McKibb does not deal with dreams, but with practical objectives: “It has cost me to realize that this struggle will never be decided in the field of justice or reason. We’ve won the debate, but that’s not the most important thing: like most struggles, this is also a power struggle.” And it's come to Europe.
Do you remember booking Yasuni in Ecuador? Now, the proposal to bury fuels is not a demand for environmentalists, indigenous lovers or utopian leftists. The “Keep it in the Ground” campaign will have a big boost in Europe thanks to the appropriation of The Guardian.
But journalism has so far failed to bring to society the climate crisis, according to the director: “Journalism behaves like a rearview mirror. We prefer to talk about what has happened to what lies ahead of us. We prefer special and visible events, above the everyday and the hidden”.
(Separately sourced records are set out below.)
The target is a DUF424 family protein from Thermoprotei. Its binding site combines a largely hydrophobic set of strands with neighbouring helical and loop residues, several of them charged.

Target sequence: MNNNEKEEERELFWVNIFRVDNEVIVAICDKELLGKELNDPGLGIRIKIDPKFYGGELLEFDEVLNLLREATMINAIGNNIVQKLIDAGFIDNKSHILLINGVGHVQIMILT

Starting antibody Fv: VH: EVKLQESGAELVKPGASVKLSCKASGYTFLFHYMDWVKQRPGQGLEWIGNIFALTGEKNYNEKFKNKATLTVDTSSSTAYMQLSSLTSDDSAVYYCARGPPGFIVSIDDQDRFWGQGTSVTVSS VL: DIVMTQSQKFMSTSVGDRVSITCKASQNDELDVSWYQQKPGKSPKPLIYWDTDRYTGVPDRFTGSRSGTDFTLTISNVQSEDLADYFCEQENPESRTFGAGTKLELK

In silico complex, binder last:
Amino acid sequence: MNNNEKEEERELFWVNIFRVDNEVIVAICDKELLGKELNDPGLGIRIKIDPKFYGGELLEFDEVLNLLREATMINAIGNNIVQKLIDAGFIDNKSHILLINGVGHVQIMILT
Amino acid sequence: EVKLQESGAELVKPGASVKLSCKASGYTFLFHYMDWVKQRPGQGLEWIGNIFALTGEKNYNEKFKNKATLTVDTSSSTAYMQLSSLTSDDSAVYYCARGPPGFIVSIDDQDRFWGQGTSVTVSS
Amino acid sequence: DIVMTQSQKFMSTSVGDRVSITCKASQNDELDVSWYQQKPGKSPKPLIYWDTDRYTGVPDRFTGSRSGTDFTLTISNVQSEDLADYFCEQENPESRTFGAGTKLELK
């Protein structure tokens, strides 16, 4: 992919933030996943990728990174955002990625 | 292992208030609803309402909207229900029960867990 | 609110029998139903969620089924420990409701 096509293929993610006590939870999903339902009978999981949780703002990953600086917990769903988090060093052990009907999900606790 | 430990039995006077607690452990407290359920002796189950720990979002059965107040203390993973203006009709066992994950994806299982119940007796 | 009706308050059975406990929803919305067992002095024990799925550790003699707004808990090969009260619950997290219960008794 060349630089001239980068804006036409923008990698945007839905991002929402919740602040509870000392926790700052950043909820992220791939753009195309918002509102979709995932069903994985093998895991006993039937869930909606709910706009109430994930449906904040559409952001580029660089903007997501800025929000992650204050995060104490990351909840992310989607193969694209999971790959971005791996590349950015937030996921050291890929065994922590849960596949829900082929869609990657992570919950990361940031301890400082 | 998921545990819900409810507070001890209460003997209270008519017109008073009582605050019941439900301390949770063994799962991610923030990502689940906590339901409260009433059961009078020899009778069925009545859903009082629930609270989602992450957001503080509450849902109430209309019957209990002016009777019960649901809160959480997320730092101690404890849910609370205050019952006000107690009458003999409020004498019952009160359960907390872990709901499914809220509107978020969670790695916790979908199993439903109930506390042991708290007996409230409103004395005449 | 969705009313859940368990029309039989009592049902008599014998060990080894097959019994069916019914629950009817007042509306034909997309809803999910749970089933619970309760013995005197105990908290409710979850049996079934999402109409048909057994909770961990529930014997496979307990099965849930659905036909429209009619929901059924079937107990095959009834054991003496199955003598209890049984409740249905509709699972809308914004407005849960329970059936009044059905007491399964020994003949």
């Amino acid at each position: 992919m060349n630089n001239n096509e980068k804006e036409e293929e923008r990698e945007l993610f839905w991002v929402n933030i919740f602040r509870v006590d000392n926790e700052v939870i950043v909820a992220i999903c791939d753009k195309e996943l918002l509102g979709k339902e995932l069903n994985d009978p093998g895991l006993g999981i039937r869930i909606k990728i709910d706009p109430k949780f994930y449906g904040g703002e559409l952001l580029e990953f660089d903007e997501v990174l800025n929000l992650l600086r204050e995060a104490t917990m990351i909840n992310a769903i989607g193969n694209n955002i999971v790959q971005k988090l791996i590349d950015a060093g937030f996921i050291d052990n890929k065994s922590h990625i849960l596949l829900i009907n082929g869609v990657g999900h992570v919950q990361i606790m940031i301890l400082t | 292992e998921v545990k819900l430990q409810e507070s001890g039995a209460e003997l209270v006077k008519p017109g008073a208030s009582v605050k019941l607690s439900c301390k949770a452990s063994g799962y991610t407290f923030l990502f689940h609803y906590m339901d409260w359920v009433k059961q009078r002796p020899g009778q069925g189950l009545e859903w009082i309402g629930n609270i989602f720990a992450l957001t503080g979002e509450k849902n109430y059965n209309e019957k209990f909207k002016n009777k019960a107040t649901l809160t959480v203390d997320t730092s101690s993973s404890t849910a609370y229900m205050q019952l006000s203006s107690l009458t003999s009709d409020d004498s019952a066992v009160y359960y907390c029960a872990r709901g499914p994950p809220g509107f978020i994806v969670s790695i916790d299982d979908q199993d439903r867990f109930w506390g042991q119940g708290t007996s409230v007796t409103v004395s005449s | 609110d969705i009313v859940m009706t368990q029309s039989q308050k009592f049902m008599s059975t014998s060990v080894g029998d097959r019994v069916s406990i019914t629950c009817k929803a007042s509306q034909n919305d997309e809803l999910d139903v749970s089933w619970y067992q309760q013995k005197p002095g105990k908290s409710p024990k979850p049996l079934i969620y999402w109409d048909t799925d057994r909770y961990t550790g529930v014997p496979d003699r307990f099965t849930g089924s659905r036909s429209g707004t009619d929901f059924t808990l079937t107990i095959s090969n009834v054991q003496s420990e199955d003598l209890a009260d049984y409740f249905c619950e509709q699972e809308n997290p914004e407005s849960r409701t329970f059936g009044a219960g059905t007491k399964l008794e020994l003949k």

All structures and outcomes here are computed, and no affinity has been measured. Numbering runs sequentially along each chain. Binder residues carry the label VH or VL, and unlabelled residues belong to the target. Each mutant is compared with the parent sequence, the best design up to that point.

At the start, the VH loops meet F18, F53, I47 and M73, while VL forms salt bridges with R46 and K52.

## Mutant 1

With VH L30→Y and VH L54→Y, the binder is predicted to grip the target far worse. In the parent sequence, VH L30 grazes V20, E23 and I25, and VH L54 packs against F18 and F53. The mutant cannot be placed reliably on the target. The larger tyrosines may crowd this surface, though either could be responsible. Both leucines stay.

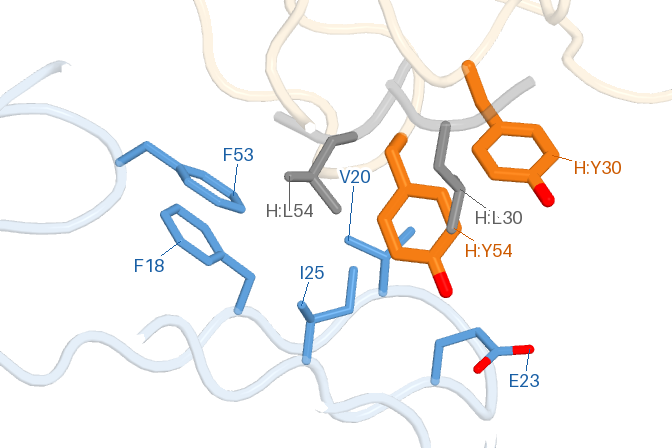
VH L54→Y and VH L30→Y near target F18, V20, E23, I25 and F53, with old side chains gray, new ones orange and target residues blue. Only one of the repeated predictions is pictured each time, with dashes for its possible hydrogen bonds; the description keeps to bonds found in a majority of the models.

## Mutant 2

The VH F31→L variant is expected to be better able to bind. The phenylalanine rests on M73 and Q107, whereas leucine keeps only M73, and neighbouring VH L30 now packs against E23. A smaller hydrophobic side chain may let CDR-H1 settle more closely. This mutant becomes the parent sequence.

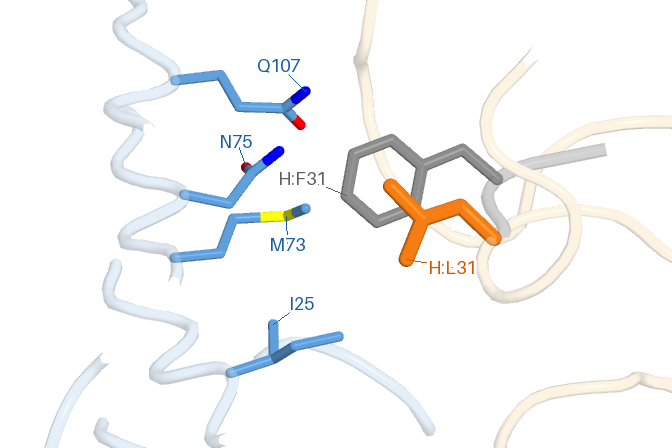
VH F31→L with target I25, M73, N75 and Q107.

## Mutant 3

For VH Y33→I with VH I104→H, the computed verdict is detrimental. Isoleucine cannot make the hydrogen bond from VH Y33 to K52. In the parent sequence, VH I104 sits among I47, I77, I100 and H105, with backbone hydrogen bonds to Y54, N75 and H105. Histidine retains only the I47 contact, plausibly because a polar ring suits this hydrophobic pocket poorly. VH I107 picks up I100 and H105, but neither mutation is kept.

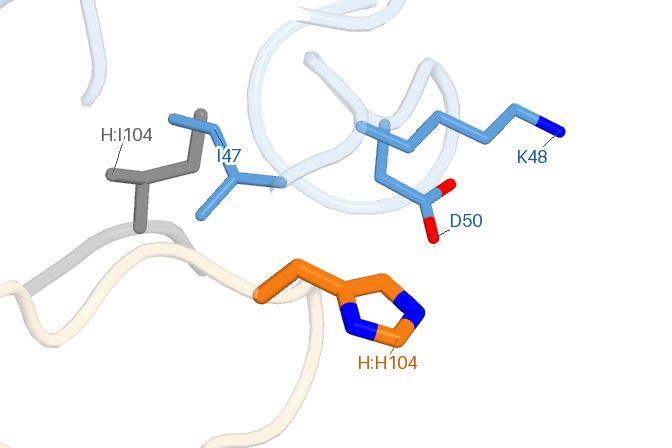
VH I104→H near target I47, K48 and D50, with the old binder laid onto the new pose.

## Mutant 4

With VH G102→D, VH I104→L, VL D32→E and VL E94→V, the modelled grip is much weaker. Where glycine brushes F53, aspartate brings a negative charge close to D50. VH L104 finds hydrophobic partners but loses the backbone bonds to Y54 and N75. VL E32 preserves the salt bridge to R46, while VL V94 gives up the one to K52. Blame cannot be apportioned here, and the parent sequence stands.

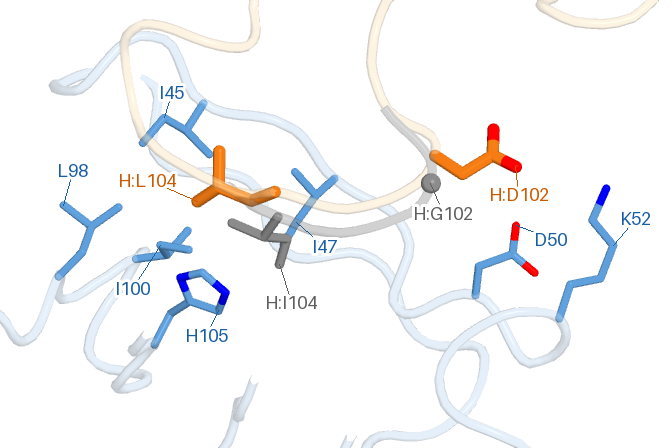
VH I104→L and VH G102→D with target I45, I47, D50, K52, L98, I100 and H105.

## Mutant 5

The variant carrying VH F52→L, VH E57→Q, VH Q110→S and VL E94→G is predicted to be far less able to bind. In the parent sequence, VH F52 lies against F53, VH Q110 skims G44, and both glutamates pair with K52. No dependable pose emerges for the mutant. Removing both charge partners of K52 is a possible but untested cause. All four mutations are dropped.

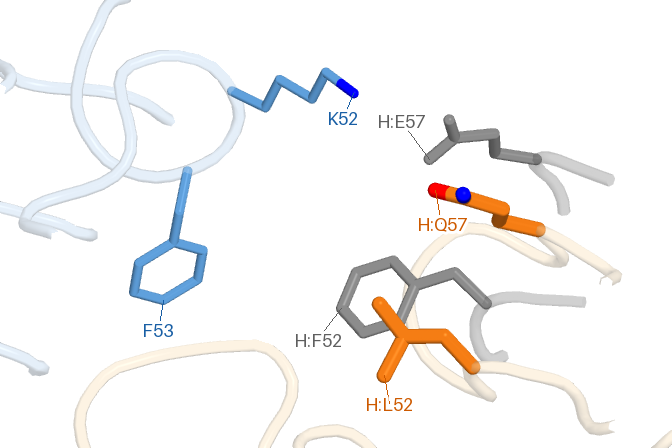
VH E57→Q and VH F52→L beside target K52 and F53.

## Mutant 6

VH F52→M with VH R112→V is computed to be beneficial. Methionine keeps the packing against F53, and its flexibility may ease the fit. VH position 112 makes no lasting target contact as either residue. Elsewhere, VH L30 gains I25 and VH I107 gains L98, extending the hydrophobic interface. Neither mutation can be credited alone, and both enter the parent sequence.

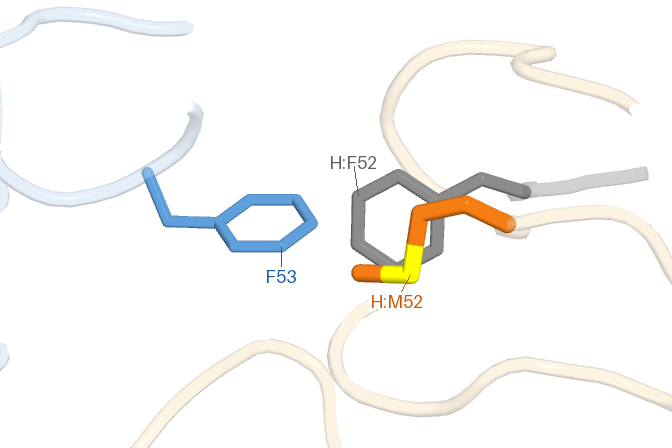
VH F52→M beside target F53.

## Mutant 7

It is true that very special things are happening, but they happen too slowly, or they are too invisible to journalists, to the hasty reader reading the newspaper on the way to work. That's why it's rarely the first news of the Earth's climate crisis. Changes are taking place too quickly for human well-being, but too slowly for journalists and readers.
The director of The Guardian summarizes the campaign: “In the next debate there are two things at stake. One, or governments are able to control the problem, or they're starting to prevent the terrible effects of warming from over 2 degrees Celsius by the end of the century. Two, how can we prevent the coal-, gas and oil-owning corporations and states of the planet from exploiting them. We have to bury them.”
To start with, they've taken the money out of the newspaper and they've started looking for signatures to compel Bill and the Melinda Gates foundation to do the same.